When you reach the line with "The target sequence" in the listing below, transcribe it and each line after it up to and including the line with "structure tokens, strides", exactly and with nothing else.

**Data supplied**
============

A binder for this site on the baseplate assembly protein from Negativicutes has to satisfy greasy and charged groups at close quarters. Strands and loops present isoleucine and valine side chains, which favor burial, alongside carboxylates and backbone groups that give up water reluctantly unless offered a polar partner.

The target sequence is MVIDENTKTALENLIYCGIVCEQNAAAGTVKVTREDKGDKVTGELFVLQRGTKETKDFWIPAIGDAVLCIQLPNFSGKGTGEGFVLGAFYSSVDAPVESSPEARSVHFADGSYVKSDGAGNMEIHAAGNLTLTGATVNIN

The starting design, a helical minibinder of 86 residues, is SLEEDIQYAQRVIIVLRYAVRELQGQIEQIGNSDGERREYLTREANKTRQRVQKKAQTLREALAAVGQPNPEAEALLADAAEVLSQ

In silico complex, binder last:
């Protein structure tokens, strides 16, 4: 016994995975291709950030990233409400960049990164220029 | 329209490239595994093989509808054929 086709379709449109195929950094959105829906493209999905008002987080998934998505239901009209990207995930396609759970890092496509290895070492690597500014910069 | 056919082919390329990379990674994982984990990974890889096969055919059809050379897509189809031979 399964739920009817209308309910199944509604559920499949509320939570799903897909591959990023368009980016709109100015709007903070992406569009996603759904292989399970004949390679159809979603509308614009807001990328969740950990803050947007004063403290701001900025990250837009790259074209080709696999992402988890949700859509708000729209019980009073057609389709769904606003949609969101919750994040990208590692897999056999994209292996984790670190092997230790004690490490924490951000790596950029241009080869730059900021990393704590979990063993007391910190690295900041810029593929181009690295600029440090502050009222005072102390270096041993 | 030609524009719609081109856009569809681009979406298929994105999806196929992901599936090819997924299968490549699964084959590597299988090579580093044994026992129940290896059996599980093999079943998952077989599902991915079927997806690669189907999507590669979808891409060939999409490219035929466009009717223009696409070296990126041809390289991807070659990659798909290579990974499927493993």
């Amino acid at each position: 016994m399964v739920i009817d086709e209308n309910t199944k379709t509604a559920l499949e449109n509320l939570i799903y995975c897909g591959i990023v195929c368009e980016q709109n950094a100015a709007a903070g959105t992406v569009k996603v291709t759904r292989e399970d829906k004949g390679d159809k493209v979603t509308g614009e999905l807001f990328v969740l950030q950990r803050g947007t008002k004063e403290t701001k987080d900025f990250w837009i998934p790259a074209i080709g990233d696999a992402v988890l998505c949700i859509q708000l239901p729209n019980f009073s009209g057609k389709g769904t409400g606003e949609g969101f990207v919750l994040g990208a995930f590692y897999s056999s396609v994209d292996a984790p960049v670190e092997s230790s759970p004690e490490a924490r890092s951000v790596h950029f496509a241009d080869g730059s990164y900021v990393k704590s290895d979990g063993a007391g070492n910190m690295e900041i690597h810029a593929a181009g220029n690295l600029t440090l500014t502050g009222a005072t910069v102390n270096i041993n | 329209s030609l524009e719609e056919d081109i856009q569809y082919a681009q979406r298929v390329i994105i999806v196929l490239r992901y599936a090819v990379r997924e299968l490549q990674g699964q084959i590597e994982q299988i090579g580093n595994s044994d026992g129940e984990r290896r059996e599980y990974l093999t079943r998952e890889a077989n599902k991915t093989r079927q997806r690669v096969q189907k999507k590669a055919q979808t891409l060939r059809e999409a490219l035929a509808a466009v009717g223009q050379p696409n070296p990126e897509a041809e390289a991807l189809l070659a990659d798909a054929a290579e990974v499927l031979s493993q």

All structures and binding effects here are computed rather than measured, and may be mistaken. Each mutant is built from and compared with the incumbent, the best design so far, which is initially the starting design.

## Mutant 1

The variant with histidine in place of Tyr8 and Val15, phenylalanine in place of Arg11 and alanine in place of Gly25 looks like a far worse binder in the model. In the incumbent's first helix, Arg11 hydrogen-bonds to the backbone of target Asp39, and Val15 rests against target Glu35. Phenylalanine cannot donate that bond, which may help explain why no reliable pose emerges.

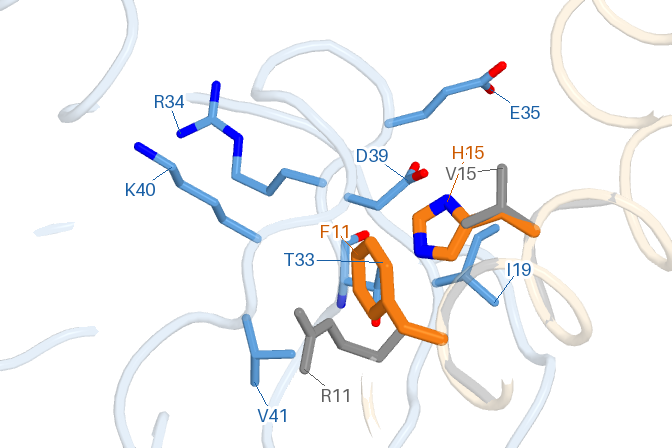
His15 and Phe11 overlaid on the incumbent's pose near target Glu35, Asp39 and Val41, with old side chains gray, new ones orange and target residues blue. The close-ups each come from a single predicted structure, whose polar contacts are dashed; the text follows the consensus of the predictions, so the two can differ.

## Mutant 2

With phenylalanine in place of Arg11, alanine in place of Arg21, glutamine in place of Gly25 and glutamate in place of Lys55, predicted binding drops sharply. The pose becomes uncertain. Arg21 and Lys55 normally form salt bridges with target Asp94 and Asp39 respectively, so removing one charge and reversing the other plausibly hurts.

============

**Your solution**
The target sequence is MVIDENTKTALENLIYCGIVCEQNAAAGTVKVTREDKGDKVTGELFVLQRGTKETKDFWIPAIGDAVLCIQLPNFSGKGTGEGFVLGAFYSSVDAPVESSPEARSVHFADGSYVKSDGAGNMEIHAAGNLTLTGATVNIN

The starting design, a helical minibinder of 86 residues, is SLEEDIQYAQRVIIVLRYAVRELQGQIEQIGNSDGERREYLTREANKTRQRVQKKAQTLREALAAVGQPNPEAEALLADAAEVLSQ

In silico complex, binder last:
């Protein structure tokens, strides 16, 4: 016994995975291709950030990233409400960049990164220029 | 329209490239595994093989509808054929 086709379709449109195929950094959105829906493209999905008002987080998934998505239901009209990207995930396609759970890092496509290895070492690597500014910069 | 056919082919390329990379990674994982984990990974890889096969055919059809050379897509189809031979 399964739920009817209308309910199944509604559920499949509320939570799903897909591959990023368009980016709109100015709007903070992406569009996603759904292989399970004949390679159809979603509308614009807001990328969740950990803050947007004063403290701001900025990250837009790259074209080709696999992402988890949700859509708000729209019980009073057609389709769904606003949609969101919750994040990208590692897999056999994209292996984790670190092997230790004690490490924490951000790596950029241009080869730059900021990393704590979990063993007391910190690295900041810029593929181009690295600029440090502050009222005072102390270096041993 | 030609524009719609081109856009569809681009979406298929994105999806196929992901599936090819997924299968490549699964084959590597299988090579580093044994026992129940290896059996599980093999079943998952077989599902991915079927997806690669189907999507590669979808891409060939999409490219035929466009009717223009696409070296990126041809390289991807070659990659798909290579990974499927493993």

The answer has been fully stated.